Профессор Мамонтов снова улыбнулся.
— Вы не так поняли мою клятву, дорогой коллега. Я приехал сюда искать не исчезнувшего с лица земли Homo divinus’a или следов его существования, вряд ли сохранившихся еще где бы то ни было. Я приехал за поисками человекообразной обезьяны, еще неведомой науке, иначе говоря — за представителем второй филогенетической ветви Homo divinus’a. Как вам известно, я точно описал в своем последнем труде, как должен выглядеть этот представитель, а также все его анатомические и физиологические особенности.

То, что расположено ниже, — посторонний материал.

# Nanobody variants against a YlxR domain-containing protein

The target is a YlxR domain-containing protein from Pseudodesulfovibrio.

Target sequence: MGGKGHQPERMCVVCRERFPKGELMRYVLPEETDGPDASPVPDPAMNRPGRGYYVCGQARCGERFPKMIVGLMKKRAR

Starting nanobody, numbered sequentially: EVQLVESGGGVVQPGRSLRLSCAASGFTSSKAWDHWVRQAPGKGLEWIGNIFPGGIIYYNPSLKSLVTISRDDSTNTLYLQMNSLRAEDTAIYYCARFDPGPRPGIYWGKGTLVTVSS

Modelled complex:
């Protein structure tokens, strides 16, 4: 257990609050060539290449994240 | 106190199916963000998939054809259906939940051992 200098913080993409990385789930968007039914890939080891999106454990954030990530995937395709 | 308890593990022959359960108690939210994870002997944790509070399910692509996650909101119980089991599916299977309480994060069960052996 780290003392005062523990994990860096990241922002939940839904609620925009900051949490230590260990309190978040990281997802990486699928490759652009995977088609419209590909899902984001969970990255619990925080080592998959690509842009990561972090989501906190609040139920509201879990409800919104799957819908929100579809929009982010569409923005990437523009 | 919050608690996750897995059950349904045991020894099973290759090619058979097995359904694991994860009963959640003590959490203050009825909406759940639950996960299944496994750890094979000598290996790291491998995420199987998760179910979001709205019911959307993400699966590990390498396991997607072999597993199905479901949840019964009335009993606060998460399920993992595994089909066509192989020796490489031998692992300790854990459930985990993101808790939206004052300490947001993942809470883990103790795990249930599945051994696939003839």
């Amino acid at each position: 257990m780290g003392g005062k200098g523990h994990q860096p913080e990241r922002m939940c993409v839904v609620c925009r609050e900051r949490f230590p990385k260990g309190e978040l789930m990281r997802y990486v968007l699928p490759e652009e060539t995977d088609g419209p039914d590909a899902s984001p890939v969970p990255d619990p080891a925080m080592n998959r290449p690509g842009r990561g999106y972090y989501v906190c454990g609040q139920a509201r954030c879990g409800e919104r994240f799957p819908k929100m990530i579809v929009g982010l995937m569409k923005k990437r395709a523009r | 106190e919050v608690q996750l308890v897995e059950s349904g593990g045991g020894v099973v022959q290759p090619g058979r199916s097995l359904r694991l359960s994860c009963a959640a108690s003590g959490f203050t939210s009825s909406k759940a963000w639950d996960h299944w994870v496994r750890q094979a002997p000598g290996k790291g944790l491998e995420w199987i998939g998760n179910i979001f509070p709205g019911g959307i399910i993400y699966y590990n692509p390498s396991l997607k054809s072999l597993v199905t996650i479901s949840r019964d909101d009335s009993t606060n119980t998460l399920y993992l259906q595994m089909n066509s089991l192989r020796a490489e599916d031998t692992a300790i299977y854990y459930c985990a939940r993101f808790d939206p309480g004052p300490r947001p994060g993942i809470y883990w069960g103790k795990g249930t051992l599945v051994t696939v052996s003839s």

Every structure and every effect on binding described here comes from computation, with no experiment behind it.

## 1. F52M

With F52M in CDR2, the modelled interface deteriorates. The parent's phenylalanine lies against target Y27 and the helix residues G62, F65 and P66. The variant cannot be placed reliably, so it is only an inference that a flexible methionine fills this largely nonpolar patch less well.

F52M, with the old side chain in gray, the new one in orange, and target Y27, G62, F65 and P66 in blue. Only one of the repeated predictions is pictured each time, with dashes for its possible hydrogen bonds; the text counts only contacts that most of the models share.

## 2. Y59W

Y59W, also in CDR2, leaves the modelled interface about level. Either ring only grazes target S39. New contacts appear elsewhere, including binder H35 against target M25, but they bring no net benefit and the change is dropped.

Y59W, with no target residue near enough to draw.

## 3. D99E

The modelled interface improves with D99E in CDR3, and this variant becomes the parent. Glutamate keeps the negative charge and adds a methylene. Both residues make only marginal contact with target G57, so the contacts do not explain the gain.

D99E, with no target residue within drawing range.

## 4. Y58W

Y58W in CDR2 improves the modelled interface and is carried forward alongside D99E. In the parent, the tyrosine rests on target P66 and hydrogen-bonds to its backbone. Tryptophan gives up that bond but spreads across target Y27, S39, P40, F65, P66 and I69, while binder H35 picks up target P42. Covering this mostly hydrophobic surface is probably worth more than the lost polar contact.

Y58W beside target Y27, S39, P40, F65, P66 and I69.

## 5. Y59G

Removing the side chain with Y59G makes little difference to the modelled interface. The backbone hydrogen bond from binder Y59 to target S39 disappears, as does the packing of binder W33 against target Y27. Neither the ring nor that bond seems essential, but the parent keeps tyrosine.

Следовательно, если я действительно найду подобный экземпляр животного, я уже тем самым, на основании строения его тела, докажу всю правильность своей теории, а вместе с этим и бесспорность существования когда-то на земной поверхности Homo divinus’a, являющегося по моей теории, как вам должно быть также хорошо известно, отнюдь не «первым» человеком, но, увы… человеком «последним», после которого человечество пошло уже не по пути прогресса, а по пути регресса и постепенного вырождения.
— Я это знаю, — сказал Валлес. — Ну, а если вам не удастся найти даже этой вашей человекообразной обезьяны?
— Тогда, сэр, — с легким поклоном ответил профессор Мамонтов, — я передам главенство над нашей экспедицией моему другу, профессору Мозелю, и буду иметь достаточно гражданского мужества признать себя временно побежденным.
— Почему «временно», сэр?
— Вы сами же только что сказали, что за мной останутся полярные пространства, с которых еще не сдернута их белоснежная завеса холодных, застывших тайн. Впрочем, уверяю вас, дорогой коллега, что в тот час, когда весь мир узнает о великой победе мозелевской школы, я буду чувствовать себя не хуже, чем сейчас, ибо, хотя профессор Мозель мой противник, но его торжество — это торжество мысли, торжество науки, торжество человечества, и, конечно, оно не сможет не захватить и меня. Мы, ученые, ведь не боксеры, для которых победа противника является их поражением, — мы люди единой науки, и победа любого из нас есть наше общее торжество. Я всегда был того мнения, что уметь признать себя побежденным — такая же большая радость, как и праздновать победу самому!